Integrative in silico and Petra/Osiris/Molinspiration (POM) analysis of baicalein: identification of therapeutically relevant pharmacophores against keloid pathology.

Abstract

Introduction: Keloid scars are a kind of skin disorder in which the scar grows beyond the boundaries of the original wound. Baicalein, a flavonoid, may treat keloids by targeting fibrosis, inflammation, and possible viral factors.

Methods: In silico studies were conducted to evaluate the potential anti-keloid effects of baicalein by predicting its interactions with three key proteins of the transforming growth factor-β (TGF-β) family (PDB IDs: 1VJY, 3TZM, and 7DV6). POM analysis was also used to understand the conditions that could enhance baicalein's efficacy.

Results: The results indicated that baicalein binds effectively to TGF-β family proteins via hydrogen bonds, showing strong affinities (1VJY: -9.9 kcal/mol, 3TZM and 7DV6: -9.3 kcal/mol), indicating its potential as a TGF-β receptor ligand. Osiris analysis gave a drug score of 75% for baicalein, while Molinspiration indicated good bioavailability with a cLogP of 2.84. Atomic charge distribution and pharmacophore site mapping through POM analysis indicate that baicalein exhibits an antiviral pharmacophoric moiety akin to known antiviral agents. This indicates that baicalein may act as a pro-drug, undergoing metabolic transformation to form a bis-bidentate ligand. Such ligands are crucial for forming bimetallic complexes that can function as efficient biocatalysts against various biological targets.
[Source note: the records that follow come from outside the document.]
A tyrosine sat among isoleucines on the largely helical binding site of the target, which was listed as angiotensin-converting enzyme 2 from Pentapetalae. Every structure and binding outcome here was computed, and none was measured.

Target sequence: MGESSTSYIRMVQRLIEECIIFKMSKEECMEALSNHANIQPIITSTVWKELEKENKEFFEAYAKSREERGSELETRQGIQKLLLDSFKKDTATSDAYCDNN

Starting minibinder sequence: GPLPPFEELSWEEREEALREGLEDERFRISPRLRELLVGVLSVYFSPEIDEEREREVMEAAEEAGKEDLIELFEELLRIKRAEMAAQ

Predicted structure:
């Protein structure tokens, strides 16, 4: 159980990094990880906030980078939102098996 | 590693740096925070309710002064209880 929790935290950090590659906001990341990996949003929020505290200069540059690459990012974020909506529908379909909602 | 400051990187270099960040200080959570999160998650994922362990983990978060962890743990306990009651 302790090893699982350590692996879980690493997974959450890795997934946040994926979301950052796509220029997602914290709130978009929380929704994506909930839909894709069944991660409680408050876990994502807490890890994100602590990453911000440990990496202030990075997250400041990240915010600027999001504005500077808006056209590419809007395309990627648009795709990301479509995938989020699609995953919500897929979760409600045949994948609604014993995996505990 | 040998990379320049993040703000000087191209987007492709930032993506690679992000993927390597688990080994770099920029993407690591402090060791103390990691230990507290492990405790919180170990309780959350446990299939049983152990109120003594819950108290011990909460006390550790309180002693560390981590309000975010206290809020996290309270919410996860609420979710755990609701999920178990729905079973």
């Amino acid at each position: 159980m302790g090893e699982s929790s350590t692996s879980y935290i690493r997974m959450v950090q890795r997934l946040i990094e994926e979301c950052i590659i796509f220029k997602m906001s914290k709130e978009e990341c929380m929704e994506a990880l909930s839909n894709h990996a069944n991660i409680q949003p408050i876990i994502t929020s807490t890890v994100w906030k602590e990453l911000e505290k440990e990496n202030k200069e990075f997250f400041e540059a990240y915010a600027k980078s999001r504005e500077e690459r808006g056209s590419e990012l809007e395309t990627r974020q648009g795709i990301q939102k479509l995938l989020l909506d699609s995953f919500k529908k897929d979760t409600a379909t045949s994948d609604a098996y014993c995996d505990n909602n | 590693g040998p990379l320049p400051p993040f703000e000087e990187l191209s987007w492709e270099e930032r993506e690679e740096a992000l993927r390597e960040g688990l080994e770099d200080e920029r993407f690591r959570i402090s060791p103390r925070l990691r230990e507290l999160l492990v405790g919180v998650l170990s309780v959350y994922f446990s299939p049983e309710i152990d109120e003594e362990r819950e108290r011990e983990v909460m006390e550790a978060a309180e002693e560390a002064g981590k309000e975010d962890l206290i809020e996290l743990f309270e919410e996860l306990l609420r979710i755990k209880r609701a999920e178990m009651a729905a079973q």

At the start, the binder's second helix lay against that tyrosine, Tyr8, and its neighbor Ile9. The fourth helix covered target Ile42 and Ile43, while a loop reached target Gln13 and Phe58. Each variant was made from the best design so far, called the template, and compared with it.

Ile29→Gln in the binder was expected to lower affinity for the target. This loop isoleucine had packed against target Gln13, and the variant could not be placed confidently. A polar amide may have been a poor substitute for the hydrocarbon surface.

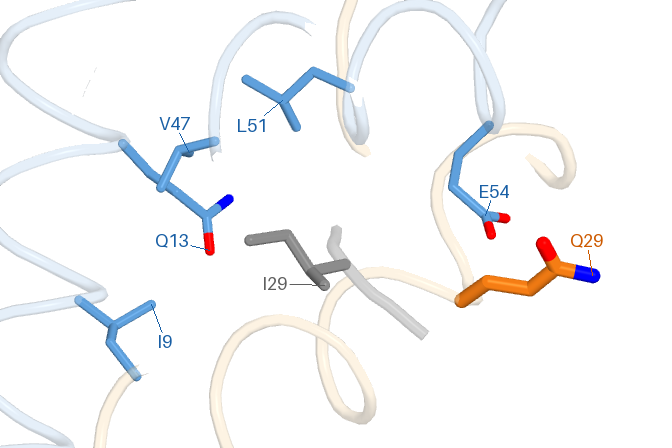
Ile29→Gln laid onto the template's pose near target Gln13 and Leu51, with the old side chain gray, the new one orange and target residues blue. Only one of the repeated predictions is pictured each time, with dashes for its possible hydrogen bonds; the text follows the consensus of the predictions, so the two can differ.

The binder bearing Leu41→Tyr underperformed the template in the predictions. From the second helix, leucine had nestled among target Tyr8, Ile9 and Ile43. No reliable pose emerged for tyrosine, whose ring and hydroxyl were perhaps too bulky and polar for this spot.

Conclusion: In-silico analysis suggests that baicalein may influence TGF-β receptors and exhibit anti-keloid activity. Additionally, POM analysis recommends that baicalein may serve as a lead compound with the potential to modulate TGF-β signalling and exhibit antiviral properties, indicating it as a dual-action agent against keloids and viral infections.